E. MENJADI BANGSA YANG KUDUS
Akhirnya, kita akan menjadi bangsa yang kudus (Kel. 19:6). Kenikmatan bersama antara Allah dan umat-Nya, memisahkan mereka bagi diri-Nya sendiri. Tidak ada yang dapat memisahkan kita bagi Allah seperti kenikmatan bersama ini. Ketika Allah menikmati kita sebagai harta kesayangan-Nya dan kita menikmati-Nya sebagai segala sesuatu kita, kita akan dipisahkan secara mutlak bagi Allah sendiri dari segala sesuatu selain Allah. Akibatnya, kita menjadi bangsa yang kudus.

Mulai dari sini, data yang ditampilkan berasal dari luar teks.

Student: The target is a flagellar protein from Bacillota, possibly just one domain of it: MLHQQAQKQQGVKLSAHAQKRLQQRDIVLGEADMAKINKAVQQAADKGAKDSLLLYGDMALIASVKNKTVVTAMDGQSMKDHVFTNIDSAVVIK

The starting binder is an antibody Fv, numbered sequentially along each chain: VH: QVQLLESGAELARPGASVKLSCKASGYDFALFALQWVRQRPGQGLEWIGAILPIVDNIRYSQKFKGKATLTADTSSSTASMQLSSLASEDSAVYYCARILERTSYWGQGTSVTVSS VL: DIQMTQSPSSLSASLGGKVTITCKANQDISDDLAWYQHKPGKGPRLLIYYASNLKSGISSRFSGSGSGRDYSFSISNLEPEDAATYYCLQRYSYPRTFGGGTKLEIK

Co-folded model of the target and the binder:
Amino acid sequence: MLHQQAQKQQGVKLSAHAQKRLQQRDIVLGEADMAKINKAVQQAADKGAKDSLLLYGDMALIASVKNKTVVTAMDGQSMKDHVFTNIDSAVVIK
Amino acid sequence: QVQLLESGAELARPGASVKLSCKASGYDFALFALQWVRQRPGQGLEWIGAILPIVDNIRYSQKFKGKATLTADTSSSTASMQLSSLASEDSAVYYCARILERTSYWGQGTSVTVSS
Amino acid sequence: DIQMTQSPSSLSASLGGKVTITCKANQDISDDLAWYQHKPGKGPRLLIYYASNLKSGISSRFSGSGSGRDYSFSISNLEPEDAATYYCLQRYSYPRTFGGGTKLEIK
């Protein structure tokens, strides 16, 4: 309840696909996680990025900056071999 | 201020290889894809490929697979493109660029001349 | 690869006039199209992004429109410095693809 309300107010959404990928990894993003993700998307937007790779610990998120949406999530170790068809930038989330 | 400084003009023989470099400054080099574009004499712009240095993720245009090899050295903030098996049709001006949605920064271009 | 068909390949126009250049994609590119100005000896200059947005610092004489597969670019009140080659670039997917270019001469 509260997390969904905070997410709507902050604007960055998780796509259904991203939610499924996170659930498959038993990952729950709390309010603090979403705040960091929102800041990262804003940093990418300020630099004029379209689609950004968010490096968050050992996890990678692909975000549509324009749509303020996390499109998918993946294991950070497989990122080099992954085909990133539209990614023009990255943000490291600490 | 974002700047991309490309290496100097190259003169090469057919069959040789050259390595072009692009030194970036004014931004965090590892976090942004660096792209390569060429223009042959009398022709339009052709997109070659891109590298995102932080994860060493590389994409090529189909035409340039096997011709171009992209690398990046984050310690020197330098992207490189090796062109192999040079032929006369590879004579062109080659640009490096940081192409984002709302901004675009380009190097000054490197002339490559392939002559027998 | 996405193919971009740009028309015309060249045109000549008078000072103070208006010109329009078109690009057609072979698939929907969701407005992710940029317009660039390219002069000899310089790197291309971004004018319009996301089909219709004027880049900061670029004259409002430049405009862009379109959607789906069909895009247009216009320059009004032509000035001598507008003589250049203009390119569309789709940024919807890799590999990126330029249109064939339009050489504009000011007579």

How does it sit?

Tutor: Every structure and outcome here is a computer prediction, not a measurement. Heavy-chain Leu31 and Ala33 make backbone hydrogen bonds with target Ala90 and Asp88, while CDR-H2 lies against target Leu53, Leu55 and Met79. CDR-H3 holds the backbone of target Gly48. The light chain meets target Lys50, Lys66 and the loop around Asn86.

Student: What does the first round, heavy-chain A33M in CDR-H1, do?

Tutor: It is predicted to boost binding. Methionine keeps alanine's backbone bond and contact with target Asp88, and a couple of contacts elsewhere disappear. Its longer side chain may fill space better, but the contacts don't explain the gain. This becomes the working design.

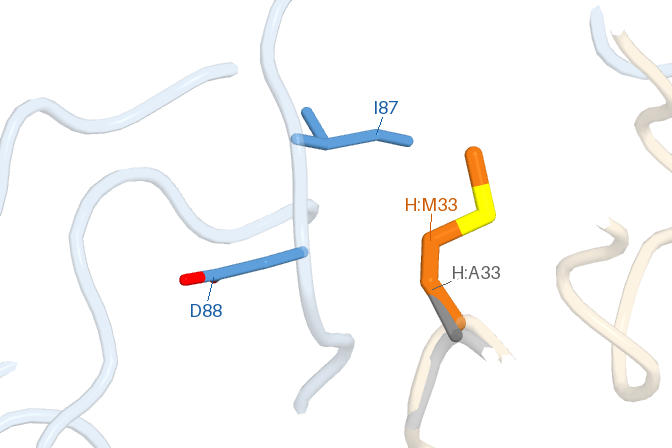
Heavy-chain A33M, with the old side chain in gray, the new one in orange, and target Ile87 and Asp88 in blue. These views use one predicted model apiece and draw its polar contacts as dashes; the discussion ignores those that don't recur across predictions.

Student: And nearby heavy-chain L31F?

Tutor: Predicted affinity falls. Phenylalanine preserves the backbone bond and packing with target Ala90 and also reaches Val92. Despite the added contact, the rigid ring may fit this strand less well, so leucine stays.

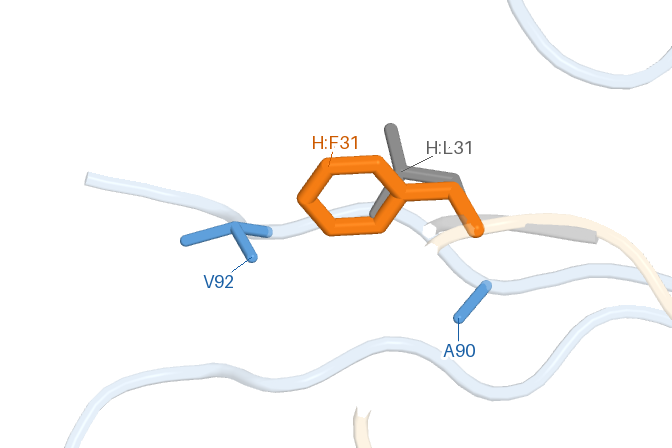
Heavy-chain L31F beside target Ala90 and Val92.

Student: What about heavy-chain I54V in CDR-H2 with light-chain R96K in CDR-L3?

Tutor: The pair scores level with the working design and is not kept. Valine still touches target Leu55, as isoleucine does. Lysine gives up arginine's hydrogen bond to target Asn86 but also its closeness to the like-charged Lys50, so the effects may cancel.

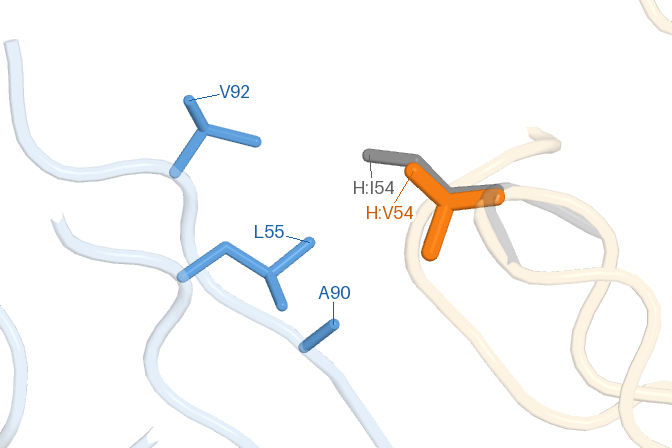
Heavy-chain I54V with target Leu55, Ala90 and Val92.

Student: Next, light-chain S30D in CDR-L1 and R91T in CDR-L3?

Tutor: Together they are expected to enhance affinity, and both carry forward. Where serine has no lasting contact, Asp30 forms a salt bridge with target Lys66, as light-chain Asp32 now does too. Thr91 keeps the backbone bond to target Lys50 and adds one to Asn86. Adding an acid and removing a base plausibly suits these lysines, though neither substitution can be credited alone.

Keluaran 19 merupakan pasal yang sangat berharga. Ya, pasal ini membicarakan guruh, awan, dan asap. Jika kita tidak memelihara kekudusan Allah, kita akan mengalami hal-hal itu. Tetapi, Musa dan Harun tidak takut terhadap guruh tersebut. Mereka tahu bahwa guruh, awan, dan asap itu bukanlah bagi mereka. Bagian mereka adalah hadirat Allah dengan perkataan dan kenikmatan-Nya. Kita tidak perlu takut kepada Allah, karena Allah menghargai kita sebagai milik pribadi-Nya. Kita adalah imam-imam bagi-Nya, dan kita adalah bangsa yang kudus. Apa yang perlu kita takutkan?
Alangkah besarnya perbedaan antara Keluaran 1 dengan Keluaran 19! Dalam Keluaran 1 umat Allah berada di Mesir di bawah tirani Firaun. Tetapi dalam pasal 19, mereka berada di gunung Allah, menjadi harta kesayangan Allah. Di situ mereka menikmati Allah sepenuhnya, dan mereka dipisahkan bagi Dia. Tidak saja kita bersyukur kepada Tuhan atas gambaran ini, bahkan kita lebih bersyukur kepada-Nya karena hari ini kita boleh menikmati realitasnya, yaitu penggenapannya.